[Source records]
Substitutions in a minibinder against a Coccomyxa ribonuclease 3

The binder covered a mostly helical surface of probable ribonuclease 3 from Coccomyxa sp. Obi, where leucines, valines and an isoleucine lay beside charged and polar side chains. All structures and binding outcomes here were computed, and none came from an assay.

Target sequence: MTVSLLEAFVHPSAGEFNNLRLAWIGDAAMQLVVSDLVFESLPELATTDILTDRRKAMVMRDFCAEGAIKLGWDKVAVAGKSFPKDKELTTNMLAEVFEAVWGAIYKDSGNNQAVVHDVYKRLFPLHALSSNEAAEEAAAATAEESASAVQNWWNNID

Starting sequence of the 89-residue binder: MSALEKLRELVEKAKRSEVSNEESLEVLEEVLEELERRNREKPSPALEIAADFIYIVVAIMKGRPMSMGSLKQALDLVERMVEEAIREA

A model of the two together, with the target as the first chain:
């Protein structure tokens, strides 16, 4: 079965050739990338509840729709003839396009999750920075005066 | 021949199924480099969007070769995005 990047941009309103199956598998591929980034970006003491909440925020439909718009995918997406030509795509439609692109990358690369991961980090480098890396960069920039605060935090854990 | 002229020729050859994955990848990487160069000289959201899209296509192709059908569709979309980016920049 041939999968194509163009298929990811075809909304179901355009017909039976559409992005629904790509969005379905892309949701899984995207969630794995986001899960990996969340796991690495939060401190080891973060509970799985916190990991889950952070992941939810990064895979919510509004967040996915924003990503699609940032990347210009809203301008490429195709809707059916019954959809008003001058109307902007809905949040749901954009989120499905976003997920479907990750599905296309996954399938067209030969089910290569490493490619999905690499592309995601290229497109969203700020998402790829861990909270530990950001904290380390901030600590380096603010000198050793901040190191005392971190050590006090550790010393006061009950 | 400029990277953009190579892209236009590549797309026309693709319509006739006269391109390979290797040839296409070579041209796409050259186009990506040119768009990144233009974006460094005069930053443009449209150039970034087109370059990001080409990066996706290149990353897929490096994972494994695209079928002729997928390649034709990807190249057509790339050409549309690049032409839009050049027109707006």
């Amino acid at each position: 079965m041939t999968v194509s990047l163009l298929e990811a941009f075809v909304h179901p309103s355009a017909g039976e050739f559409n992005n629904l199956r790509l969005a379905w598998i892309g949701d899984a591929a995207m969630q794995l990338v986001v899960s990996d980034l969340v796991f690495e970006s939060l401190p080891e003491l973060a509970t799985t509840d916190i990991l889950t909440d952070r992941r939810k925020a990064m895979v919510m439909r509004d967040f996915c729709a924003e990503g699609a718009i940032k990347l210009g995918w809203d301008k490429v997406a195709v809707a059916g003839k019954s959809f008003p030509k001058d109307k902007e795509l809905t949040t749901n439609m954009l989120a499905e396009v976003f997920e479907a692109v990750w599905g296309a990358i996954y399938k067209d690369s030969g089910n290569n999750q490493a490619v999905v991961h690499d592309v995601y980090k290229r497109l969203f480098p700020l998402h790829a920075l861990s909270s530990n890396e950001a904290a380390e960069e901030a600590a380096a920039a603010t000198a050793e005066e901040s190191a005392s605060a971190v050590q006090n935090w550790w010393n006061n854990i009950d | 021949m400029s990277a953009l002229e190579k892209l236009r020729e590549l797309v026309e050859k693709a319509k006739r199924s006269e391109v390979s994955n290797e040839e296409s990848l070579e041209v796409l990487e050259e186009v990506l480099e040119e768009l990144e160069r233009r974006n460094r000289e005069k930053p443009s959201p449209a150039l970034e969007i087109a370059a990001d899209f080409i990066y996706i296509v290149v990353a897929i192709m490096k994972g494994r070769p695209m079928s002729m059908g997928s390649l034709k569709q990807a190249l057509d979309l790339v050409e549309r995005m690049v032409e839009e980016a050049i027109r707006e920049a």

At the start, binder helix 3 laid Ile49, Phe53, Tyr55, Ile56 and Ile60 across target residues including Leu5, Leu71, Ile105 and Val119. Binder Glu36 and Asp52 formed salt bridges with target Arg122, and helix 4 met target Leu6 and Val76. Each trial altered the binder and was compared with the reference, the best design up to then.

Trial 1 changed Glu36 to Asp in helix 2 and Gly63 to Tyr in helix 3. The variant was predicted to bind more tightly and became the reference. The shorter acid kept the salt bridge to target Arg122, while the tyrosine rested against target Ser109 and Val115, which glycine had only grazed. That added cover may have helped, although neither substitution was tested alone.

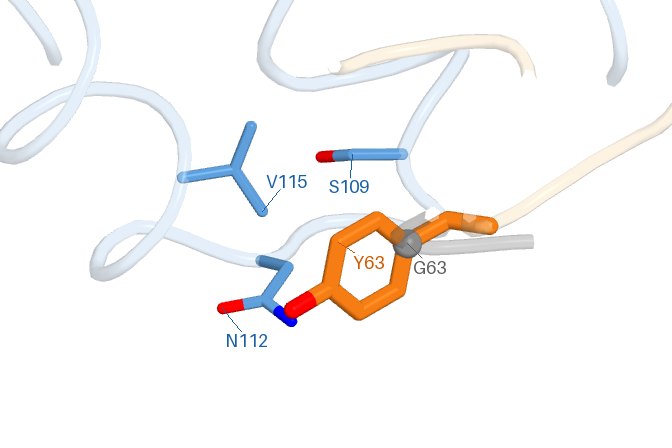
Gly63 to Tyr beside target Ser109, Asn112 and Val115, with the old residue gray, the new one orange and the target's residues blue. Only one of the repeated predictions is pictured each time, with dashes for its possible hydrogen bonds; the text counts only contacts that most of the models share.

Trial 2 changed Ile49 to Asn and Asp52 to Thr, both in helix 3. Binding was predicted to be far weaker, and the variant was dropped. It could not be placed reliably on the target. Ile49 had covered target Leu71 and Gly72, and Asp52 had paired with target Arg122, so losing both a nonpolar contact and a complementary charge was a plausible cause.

--

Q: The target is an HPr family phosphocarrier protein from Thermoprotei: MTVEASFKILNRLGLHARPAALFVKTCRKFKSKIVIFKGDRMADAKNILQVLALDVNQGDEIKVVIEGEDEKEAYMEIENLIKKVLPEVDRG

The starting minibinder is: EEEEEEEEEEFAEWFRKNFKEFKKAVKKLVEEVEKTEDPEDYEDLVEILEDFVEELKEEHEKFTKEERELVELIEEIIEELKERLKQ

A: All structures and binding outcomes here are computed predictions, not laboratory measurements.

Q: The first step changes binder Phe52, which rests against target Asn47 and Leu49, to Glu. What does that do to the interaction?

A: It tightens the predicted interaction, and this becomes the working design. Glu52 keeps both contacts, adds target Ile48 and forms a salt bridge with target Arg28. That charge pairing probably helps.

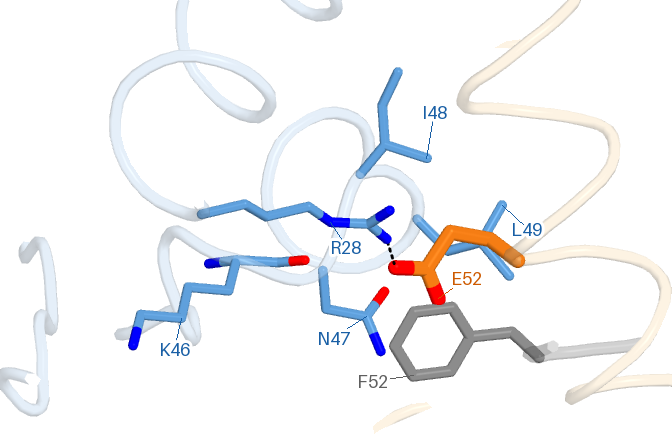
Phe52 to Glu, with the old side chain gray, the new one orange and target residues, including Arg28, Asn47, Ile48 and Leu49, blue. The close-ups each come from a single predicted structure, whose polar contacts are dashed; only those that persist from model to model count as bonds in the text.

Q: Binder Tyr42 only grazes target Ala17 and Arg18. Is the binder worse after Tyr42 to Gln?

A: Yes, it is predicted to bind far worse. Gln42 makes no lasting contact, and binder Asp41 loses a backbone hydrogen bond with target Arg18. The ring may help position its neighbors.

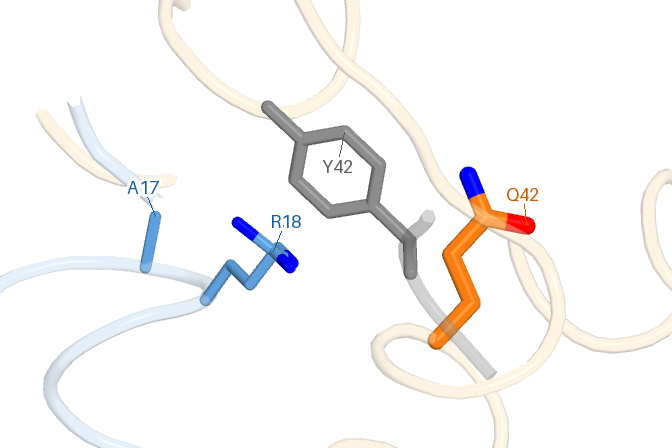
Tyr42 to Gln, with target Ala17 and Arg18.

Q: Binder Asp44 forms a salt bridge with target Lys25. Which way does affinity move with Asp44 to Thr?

* Problem details
Using the data above, report the number of lines that contain the string "minibinder", and only that number.

* Answer area
2